Work request:
An exact copy of the entries is required, with every image omitted.

Data for the task:
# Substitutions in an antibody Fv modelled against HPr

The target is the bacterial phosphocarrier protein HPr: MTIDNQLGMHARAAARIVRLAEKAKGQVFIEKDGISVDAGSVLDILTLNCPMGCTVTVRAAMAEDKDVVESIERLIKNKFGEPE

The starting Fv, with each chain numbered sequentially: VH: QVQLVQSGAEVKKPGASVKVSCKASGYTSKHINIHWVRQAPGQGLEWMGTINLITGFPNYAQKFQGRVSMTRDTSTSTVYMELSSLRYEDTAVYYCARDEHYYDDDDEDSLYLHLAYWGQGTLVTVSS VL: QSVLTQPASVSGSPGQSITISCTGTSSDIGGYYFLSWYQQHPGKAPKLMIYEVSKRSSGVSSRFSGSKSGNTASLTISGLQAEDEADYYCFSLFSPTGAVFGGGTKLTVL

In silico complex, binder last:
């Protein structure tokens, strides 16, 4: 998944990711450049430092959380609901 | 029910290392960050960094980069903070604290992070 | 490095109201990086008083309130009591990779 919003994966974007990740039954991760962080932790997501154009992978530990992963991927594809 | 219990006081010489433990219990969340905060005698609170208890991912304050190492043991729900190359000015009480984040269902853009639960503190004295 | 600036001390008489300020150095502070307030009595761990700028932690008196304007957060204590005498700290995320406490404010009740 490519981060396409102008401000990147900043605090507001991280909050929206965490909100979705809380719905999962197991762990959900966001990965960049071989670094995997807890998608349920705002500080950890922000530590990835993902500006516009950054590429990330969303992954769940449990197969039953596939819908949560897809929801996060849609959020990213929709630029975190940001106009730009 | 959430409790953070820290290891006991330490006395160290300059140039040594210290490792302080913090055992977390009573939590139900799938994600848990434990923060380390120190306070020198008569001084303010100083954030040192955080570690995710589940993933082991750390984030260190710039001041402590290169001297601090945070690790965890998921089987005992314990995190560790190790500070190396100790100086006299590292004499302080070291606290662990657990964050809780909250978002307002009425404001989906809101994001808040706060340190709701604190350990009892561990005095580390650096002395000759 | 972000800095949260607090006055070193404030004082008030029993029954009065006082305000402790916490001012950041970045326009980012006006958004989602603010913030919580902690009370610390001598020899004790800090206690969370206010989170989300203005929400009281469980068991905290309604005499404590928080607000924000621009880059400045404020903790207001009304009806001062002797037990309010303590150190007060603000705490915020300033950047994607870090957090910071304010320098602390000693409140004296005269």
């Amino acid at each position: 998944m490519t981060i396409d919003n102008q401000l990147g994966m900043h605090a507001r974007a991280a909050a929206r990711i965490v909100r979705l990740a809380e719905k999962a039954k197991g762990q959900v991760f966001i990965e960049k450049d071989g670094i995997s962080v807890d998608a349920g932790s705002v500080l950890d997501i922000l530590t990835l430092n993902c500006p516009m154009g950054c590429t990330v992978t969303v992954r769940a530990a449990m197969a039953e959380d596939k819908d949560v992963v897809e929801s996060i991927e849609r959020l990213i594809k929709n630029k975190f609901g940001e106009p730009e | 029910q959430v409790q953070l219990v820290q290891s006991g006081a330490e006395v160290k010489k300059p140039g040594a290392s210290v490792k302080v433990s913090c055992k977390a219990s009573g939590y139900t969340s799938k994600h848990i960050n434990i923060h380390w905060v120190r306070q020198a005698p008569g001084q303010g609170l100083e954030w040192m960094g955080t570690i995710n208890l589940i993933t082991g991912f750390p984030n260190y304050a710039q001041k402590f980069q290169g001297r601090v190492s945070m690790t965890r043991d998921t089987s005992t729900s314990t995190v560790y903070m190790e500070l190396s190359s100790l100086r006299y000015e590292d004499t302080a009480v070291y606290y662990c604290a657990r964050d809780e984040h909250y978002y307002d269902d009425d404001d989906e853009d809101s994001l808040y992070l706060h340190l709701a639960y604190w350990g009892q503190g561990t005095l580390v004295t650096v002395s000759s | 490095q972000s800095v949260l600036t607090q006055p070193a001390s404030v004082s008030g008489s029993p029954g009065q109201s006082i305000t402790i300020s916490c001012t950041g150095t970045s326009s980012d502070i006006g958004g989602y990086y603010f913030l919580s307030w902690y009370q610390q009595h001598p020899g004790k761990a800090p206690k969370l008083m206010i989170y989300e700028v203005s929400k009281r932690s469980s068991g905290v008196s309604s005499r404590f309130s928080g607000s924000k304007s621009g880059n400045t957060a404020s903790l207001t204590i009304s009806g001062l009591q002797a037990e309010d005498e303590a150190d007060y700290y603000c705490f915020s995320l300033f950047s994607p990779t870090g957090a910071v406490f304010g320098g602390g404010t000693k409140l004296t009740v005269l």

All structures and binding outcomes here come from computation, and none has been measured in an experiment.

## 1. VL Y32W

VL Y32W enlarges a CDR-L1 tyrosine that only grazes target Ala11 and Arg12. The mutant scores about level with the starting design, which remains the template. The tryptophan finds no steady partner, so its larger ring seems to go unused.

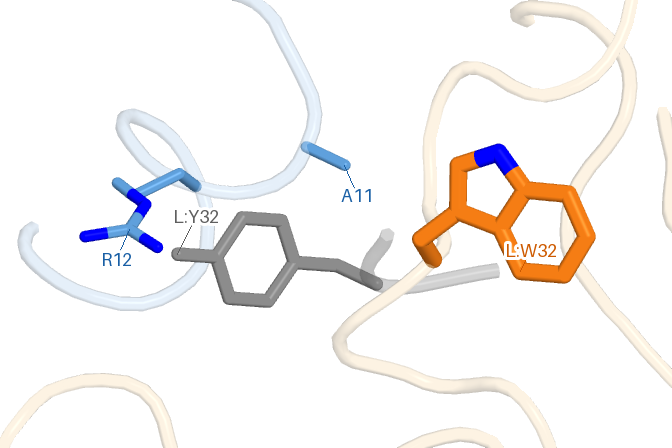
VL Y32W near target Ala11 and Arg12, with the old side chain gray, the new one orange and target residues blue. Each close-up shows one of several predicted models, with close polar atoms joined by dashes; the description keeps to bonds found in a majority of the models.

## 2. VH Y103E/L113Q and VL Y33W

Result for this exercise:
# Substitutions in an antibody Fv modelled against HPr

The target is the bacterial phosphocarrier protein HPr: MTIDNQLGMHARAAARIVRLAEKAKGQVFIEKDGISVDAGSVLDILTLNCPMGCTVTVRAAMAEDKDVVESIERLIKNKFGEPE

The starting Fv, with each chain numbered sequentially: VH: QVQLVQSGAEVKKPGASVKVSCKASGYTSKHINIHWVRQAPGQGLEWMGTINLITGFPNYAQKFQGRVSMTRDTSTSTVYMELSSLRYEDTAVYYCARDEHYYDDDDEDSLYLHLAYWGQGTLVTVSS VL: QSVLTQPASVSGSPGQSITISCTGTSSDIGGYYFLSWYQQHPGKAPKLMIYEVSKRSSGVSSRFSGSKSGNTASLTISGLQAEDEADYYCFSLFSPTGAVFGGGTKLTVL

In silico complex, binder last:
């Protein structure tokens, strides 16, 4: 998944990711450049430092959380609901 | 029910290392960050960094980069903070604290992070 | 490095109201990086008083309130009591990779 919003994966974007990740039954991760962080932790997501154009992978530990992963991927594809 | 219990006081010489433990219990969340905060005698609170208890991912304050190492043991729900190359000015009480984040269902853009639960503190004295 | 600036001390008489300020150095502070307030009595761990700028932690008196304007957060204590005498700290995320406490404010009740 490519981060396409102008401000990147900043605090507001991280909050929206965490909100979705809380719905999962197991762990959900966001990965960049071989670094995997807890998608349920705002500080950890922000530590990835993902500006516009950054590429990330969303992954769940449990197969039953596939819908949560897809929801996060849609959020990213929709630029975190940001106009730009 | 959430409790953070820290290891006991330490006395160290300059140039040594210290490792302080913090055992977390009573939590139900799938994600848990434990923060380390120190306070020198008569001084303010100083954030040192955080570690995710589940993933082991750390984030260190710039001041402590290169001297601090945070690790965890998921089987005992314990995190560790190790500070190396100790100086006299590292004499302080070291606290662990657990964050809780909250978002307002009425404001989906809101994001808040706060340190709701604190350990009892561990005095580390650096002395000759 | 972000800095949260607090006055070193404030004082008030029993029954009065006082305000402790916490001012950041970045326009980012006006958004989602603010913030919580902690009370610390001598020899004790800090206690969370206010989170989300203005929400009281469980068991905290309604005499404590928080607000924000621009880059400045404020903790207001009304009806001062002797037990309010303590150190007060603000705490915020300033950047994607870090957090910071304010320098602390000693409140004296005269």
């Amino acid at each position: 998944m490519t981060i396409d919003n102008q401000l990147g994966m900043h605090a507001r974007a991280a909050a929206r990711i965490v909100r979705l990740a809380e719905k999962a039954k197991g762990q959900v991760f966001i990965e960049k450049d071989g670094i995997s962080v807890d998608a349920g932790s705002v500080l950890d997501i922000l530590t990835l430092n993902c500006p516009m154009g950054c590429t990330v992978t969303v992954r769940a530990a449990m197969a039953e959380d596939k819908d949560v992963v897809e929801s996060i991927e849609r959020l990213i594809k929709n630029k975190f609901g940001e106009p730009e | 029910q959430v409790q953070l219990v820290q290891s006991g006081a330490e006395v160290k010489k300059p140039g040594a290392s210290v490792k302080v433990s913090c055992k977390a219990s009573g939590y139900t969340s799938k994600h848990i960050n434990i923060h380390w905060v120190r306070q020198a005698p008569g001084q303010g609170l100083e954030w040192m960094g955080t570690i995710n208890l589940i993933t082991g991912f750390p984030n260190y304050a710039q001041k402590f980069q290169g001297r601090v190492s945070m690790t965890r043991d998921t089987s005992t729900s314990t995190v560790y903070m190790e500070l190396s190359s100790l100086r006299y000015e590292d004499t302080a009480v070291y606290y662990c604290a657990r964050d809780e984040h909250y978002y307002d269902d009425d404001d989906e853009d809101s994001l808040y992070l706060h340190l709701a639960y604190w350990g009892q503190g561990t005095l580390v004295t650096v002395s000759s | 490095q972000s800095v949260l600036t607090q006055p070193a001390s404030v004082s008030g008489s029993p029954g009065q109201s006082i305000t402790i300020s916490c001012t950041g150095t970045s326009s980012d502070i006006g958004g989602y990086y603010f913030l919580s307030w902690y009370q610390q009595h001598p020899g004790k761990a800090p206690k969370l008083m206010i989170y989300e700028v203005s929400k009281r932690s469980s068991g905290v008196s309604s005499r404590f309130s928080g607000s924000k304007s621009g880059n400045t957060a404020s903790l207001t204590i009304s009806g001062l009591q002797a037990e309010d005498e303590a150190d007060y700290y603000c705490f915020s995320l300033f950047s994607p990779t870090g957090a910071v406490f304010g320098g602390g404010t000693k409140l004296t009740v005269l």

All structures and binding outcomes here come from computation, and none has been measured in an experiment.

## 1. VL Y32W

VL Y32W enlarges a CDR-L1 tyrosine that only grazes target Ala11 and Arg12. The mutant scores about level with the starting design, which remains the template. The tryptophan finds no steady partner, so its larger ring seems to go unused.

VL Y32W near target Ala11 and Arg12, with the old side chain gray, the new one orange and target residues blue. Each close-up shows one of several predicted models, with close polar atoms joined by dashes; the description keeps to bonds found in a majority of the models.

## 2. VH Y103E/L113Q and VL Y33W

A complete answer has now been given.